99.99% of us have petroleum fuelled cars, me included. This is a fact. And many of us will want to reduce our contribution to carbon emissions. Sadly, our cars have no idea whose fuel it’s been fed. Was it brand A with its emulsifiers and markers or brand B with its engine cleaning compound? At best our cars might tell us how much fuel we consumed to go a few miles or kilometers, but not what it cost us. And we really don’t know our true cost to society of our carbon emissions. We’re supposed to piece together vehicle performance in our heads.
Then again, your next car might not even be a petroleum car at all. Maybe it will be wholly electric, with replaceable batteries. It might recharge simply by parking over power plates in parking spaces, like a cell phone does. Or maybe it will plug itself into an electrical outlet in your garage or at a shopping mall, like a carpet cleaning robot. Or maybe it will run on hydrogen, or compressed natural gas, or petroleum gas.
Certainly some demand for some fuel is going to permanently disappear, as many customers, particularly younger generations, will switch to do their bit for the environment.
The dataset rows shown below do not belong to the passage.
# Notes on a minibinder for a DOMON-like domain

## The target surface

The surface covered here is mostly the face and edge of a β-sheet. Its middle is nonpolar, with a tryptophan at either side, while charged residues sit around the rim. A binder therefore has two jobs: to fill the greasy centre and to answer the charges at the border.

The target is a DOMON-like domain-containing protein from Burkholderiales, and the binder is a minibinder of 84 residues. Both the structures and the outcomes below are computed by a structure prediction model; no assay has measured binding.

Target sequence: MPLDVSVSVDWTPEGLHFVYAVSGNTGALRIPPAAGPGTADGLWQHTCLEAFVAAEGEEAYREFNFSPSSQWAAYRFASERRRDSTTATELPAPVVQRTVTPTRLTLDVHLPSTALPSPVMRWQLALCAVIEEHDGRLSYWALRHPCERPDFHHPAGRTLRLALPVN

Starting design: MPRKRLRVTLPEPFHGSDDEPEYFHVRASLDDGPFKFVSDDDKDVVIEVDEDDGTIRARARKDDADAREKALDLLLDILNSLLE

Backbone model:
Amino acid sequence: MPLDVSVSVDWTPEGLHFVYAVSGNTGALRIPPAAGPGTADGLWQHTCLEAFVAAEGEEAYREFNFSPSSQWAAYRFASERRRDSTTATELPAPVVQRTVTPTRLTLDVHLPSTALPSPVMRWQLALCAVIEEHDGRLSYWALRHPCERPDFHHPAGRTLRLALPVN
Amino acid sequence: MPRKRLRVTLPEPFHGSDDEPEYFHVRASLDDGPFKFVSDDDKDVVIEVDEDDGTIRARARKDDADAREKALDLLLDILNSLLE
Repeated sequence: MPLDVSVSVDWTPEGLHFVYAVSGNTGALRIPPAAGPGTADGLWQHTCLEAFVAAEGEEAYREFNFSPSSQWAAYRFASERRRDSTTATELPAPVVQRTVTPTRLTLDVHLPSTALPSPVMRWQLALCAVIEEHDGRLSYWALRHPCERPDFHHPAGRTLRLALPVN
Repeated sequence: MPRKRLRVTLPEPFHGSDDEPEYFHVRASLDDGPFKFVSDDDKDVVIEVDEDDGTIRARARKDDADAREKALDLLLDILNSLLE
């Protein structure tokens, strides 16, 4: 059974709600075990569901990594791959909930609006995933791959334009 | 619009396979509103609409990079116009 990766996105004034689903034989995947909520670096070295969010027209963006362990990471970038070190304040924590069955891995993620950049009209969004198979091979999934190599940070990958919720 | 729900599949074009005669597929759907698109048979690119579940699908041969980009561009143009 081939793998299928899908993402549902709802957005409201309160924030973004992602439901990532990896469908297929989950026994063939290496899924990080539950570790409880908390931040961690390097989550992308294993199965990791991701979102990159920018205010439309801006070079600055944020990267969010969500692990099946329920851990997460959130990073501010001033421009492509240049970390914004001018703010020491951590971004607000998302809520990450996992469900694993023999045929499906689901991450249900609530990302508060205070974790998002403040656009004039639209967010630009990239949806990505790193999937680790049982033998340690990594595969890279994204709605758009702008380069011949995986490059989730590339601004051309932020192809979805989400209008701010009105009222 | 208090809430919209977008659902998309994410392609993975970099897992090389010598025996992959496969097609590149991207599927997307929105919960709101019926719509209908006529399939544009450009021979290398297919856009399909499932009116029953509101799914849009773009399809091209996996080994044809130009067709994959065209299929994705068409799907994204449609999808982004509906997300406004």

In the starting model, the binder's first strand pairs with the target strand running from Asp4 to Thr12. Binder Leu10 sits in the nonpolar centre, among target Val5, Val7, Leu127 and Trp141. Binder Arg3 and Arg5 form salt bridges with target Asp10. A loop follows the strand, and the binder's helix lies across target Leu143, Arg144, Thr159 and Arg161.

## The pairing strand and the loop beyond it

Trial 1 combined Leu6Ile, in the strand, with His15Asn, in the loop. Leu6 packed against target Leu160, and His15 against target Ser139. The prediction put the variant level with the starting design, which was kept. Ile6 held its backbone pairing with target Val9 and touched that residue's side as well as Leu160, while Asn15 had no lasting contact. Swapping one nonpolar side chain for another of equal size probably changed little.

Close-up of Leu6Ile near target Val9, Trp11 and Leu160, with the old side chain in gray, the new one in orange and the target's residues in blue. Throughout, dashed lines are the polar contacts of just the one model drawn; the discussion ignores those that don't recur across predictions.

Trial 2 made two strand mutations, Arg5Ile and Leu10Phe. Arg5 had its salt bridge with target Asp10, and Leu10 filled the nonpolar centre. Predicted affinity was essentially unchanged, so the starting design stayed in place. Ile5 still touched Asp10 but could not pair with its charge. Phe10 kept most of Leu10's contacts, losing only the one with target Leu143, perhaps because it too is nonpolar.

Other fuels may take their place, and that creates a need for customers to purchase that fuel, and possibly an ongoing role for the fuel station of the future.
Petroleum retailing is a stale experience
If there’s a purchasing experience that hasn’t changed in a very long time it would have to be petroleum purchasing. We pull up to the pumps, get out of the car, program in what we want, grab the nozzle, dispense the product hopefully into the fuel tank and not on the ground, and, enter a booth to pay someone for the experience. The product smells bad and you wonder about the toxicity of the fumes. The odor of spills linger for hours, and it’s been this way for 50 years.
Sure, there’s been some changes (getting rid of attendants, the addition of a 2 way radio for when you need help, the introduction of loyalty programs), but in the main, it hasn’t changed. Consumers are simply doing more of the work.
Curiously, consumers are acutely aware of fuel pricing, but only because fuel retailers are trapped in this cycle of public posted prices. No other industry with retailing in the free world posts the price of its main product on a lit sign that changes hourly outside the shop. Milk? Butter? Bread?
Fuel retailers are behind in understanding their customers the way Google does. Visa and MasterCard send you the bill if you purchase on credit, and your debit card doesn’t have an address or any other personal data. Unless you’re on the loyalty program, you’re effectively an anonymous customer.
Step inside a gasoline station and if there was no obvious branding, they all look alike, and they all are configured the same way. The station agent is behind bars or wires or in a glass cage (how’s that for a job) and typically near the door. In Brazil, there may be a heavily armed guard at the entrance. Even the cash register has barely advanced in 20 years.
What to do?
There are about 11,000 fuel stations in Canada, selling 97 different brands of fuel, marketed by 71 companies, and I would wager that today’s fuel retailing business, where customer visibility is low, may lack the insights into forecasting with accuracy how fuel usage is going to change.
Delaying making changes might not be a good strategy. It will take years and a lot of capital to convert these fuel stations into something different. Wait too long and the free cash flow from the stations may be so low that there won’t be enough capital to carry out any upgrades. But moving too quickly isn’t sound either – there’s still way too much uncertainty in how the world will look in the future to place big bets now.